To, co mówił Zawilec, było wbrew pozorom proste i zrozumiałe. Czułam się nawet w jakiś sposób dumna, że nieśmiałemu wilkowi udało się wypowiedzieć tyle zdań w ciągu i to podczas rozmowy ze mną, nigdy bym się bowiem tego nie spodziewała. Podczas całego wywodu moją uwagę przykuł jednak tak naprawdę dopiero fragment wypowiedzi dotyczący mafii i gangów. Moje doświadczenie w kwestii bycia członkinią watah było bardzo ubogie i nigdy nie miałam z czymś takim do czynienia, aczkolwiek natychmiast poczułam głęboką potrzebę znalezienia się w którejś ze wspomnianych organizacji. Niestety, mogły być to chyba tylko marzenia, bowiem Zawilec uprzedził, że prawo zakazuje takiej działalności. Chociaż w sumie, póki nie miałby twardych dowodów... Świadków można by było przecież uciszać. Groźby i szantaże też zrobiłyby swoją robotę, a wizja dużego dochodu z haraczy wydawała się być szczególnie atrakcyjna. Pytanie tylko, czy w przypadku wpadki ustawa przewiduje zwykłe wygnanie, czy karę śmierci. To raczej ciężka zbrodnia, ofiar śmiertelnych takiej działalności byłoby od groma. Spojrzałam na Zawilca i zastanowiłam się chwilę. Nie wyglądał na takiego, który chciałby mieć na sumieniu czyjekolwiek życie, nawet mafijnego bossa, ale pewnie jego czapla szybko wymusiłaby na nim wyegzekwowanie prawa, nie mówiąc już o presji żądnych zemsty obywateli. Poddałam się w duchu. Musi być inna droga do zdobycia szacunku, władzy i kosztowności. Kiwnęłam głową, zwracając się do białego basiora.

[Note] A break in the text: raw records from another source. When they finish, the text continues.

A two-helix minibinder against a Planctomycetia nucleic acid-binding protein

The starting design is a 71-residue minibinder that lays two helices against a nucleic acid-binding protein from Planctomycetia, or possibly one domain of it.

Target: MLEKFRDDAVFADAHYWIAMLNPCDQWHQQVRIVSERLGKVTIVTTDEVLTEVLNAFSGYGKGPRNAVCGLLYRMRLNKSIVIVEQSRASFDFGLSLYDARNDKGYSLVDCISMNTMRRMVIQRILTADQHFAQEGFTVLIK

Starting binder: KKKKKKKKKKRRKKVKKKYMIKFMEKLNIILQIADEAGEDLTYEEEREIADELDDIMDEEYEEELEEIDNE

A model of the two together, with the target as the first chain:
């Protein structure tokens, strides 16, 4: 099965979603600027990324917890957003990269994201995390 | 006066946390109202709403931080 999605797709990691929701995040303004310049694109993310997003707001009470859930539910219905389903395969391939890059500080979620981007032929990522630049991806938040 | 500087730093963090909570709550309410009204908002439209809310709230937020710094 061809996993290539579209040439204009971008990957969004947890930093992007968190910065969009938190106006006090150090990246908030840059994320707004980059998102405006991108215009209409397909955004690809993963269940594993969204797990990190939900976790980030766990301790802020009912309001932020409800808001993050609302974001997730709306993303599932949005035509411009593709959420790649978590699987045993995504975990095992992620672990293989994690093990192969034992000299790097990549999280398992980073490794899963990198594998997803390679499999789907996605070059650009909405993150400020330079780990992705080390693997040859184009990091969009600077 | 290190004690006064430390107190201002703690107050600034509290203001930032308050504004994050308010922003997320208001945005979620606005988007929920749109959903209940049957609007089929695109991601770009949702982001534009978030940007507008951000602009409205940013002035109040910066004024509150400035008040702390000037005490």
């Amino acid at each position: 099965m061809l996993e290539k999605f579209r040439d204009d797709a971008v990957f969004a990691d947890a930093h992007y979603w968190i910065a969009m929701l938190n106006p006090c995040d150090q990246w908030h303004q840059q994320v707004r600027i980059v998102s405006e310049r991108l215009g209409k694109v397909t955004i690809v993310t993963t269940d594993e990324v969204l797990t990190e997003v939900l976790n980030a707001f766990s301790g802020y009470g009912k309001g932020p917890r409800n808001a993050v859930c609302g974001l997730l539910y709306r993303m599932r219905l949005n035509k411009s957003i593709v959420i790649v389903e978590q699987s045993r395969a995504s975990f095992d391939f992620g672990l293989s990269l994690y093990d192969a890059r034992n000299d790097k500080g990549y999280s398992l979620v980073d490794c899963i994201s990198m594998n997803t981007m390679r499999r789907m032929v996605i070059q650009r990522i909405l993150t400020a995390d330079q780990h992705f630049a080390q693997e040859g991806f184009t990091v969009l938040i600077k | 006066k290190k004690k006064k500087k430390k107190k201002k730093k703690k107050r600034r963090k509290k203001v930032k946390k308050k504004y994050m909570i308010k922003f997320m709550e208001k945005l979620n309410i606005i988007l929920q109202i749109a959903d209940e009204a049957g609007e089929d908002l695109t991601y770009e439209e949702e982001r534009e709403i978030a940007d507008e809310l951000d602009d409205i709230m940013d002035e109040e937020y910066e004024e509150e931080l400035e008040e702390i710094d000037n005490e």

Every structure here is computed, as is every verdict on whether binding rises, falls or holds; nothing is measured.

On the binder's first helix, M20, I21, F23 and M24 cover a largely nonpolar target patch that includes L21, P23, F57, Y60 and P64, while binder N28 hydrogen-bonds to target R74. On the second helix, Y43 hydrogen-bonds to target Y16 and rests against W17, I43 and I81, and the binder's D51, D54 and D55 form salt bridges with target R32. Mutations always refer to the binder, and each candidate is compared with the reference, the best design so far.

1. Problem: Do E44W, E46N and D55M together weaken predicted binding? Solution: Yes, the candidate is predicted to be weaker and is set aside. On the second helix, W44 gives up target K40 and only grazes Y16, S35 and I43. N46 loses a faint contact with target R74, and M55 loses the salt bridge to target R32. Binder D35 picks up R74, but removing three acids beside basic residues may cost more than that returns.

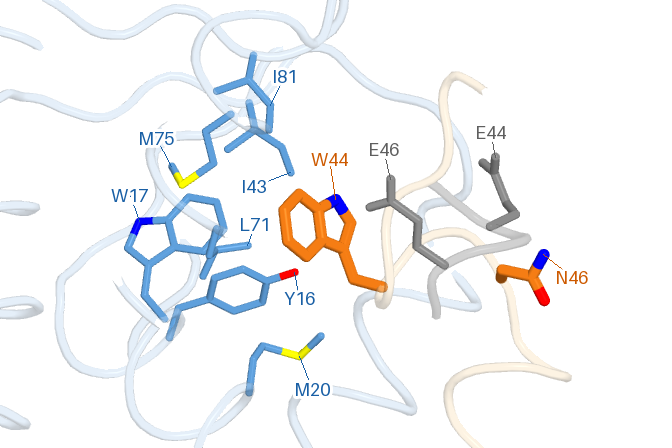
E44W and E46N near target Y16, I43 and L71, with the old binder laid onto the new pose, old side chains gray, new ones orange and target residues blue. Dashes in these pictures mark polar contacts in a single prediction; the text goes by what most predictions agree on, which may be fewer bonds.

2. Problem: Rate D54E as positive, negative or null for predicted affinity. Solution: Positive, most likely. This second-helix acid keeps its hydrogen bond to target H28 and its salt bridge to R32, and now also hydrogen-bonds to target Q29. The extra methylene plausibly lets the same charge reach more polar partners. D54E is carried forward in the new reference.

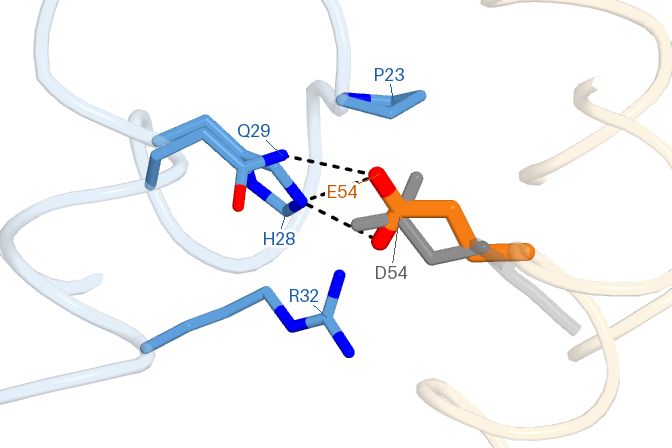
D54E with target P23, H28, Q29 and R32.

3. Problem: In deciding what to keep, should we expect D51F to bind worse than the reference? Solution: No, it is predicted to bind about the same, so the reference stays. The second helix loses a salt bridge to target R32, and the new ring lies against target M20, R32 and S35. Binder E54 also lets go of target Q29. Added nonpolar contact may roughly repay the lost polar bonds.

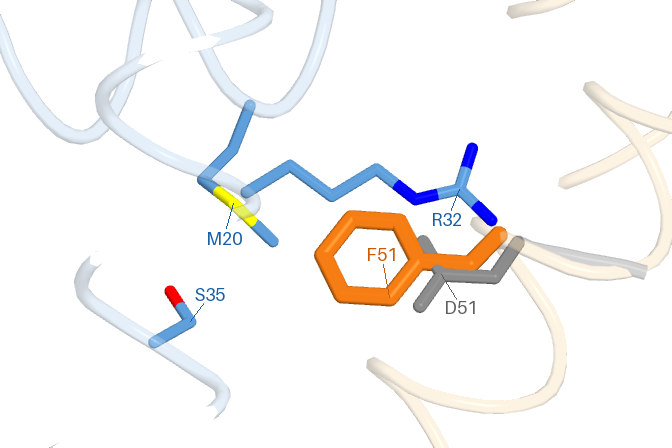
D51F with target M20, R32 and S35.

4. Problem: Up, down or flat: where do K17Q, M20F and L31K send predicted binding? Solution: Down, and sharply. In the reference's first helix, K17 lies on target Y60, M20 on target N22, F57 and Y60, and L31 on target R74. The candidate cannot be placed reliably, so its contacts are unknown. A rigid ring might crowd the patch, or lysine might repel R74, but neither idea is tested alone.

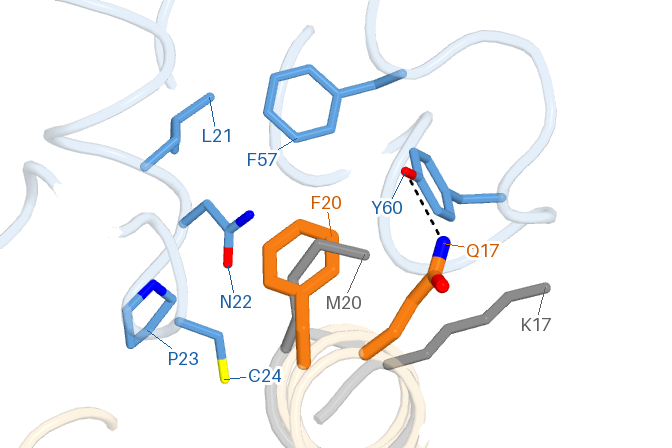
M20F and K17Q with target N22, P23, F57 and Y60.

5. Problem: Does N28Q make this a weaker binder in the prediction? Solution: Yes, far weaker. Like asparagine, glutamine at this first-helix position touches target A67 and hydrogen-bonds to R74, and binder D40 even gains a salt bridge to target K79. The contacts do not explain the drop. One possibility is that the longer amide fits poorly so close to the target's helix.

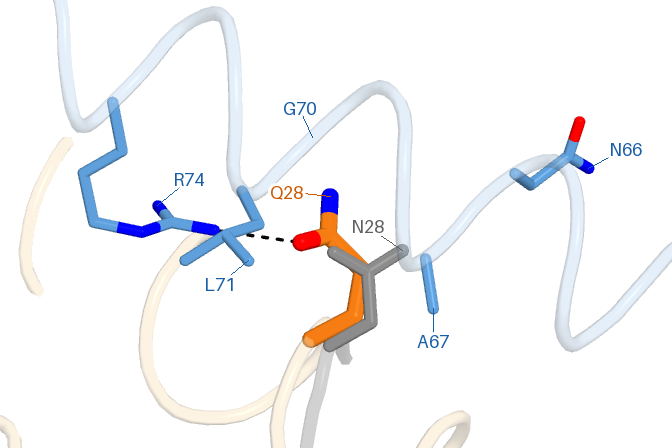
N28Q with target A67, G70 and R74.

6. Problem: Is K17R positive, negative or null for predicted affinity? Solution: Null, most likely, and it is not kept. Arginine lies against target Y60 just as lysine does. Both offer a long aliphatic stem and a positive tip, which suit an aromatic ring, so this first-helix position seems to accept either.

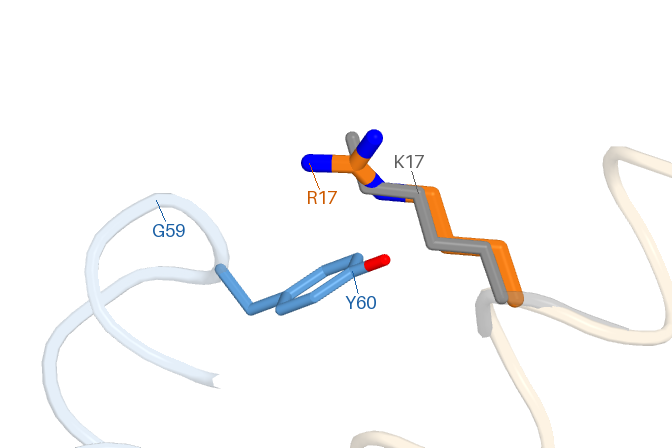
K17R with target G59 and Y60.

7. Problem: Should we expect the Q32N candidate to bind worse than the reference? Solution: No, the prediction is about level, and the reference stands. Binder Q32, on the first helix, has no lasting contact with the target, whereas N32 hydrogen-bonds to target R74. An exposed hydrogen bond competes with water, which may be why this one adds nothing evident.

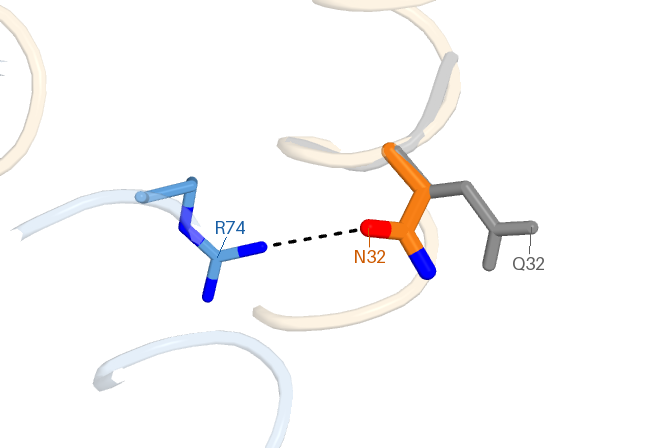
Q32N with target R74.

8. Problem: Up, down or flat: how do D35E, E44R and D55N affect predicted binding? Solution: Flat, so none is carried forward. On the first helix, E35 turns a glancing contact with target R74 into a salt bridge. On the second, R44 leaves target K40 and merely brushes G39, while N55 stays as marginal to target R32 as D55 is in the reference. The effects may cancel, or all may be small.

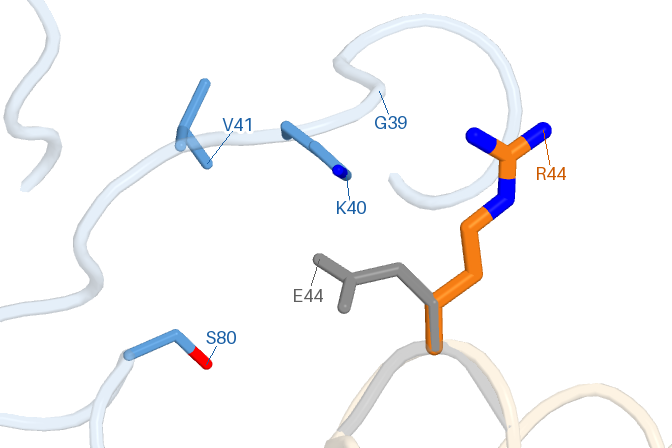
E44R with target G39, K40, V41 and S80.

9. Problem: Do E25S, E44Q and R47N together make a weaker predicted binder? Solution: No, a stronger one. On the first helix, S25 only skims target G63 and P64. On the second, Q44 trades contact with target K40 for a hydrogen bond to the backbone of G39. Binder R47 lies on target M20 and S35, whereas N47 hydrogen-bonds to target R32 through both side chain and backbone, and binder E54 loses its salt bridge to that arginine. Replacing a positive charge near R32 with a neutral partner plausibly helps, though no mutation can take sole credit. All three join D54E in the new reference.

- W porządku, chyba rozumiem. Teraz oddalę się i poszukam sobie jakieś jaskini. Jest jeszcze tylko jedna sprawa... - urwałam na chwilę, patrząc na zaniepokojenie w jego oczach. Trzeba przyznać, to bardzo zabawna rzecz. - Czy jesteś może teraz bardzo zajęty?
- Jeśli potrzebujesz pomocy, chętnie poświęcę Ci trochę czasu.
Kiwnęłam rytmicznie parę razy głową.
- Pomocy, nie pomocy... W sumie można to tak nazwać. Chciałam zapytać, czy nie chciałbyś się wybrać razem ze mną. Szykuje się długi spacer po pagórkach i skałkach. Bardzo zabawne, jednak dwa razy lepsze, jeśli ma się towarzystwo.
Mogłabym obstawić zakład, że basior w pierwszej chwili odmówi, w końcu jest niespotykanie nieśmiały, ale byłam gotowa, żeby trochę go namawiać. Bo co się stanie, wkurzy się i wygoni mnie z jaskini? To nie ten przypadek. A naprawdę mogłoby być zabawnie.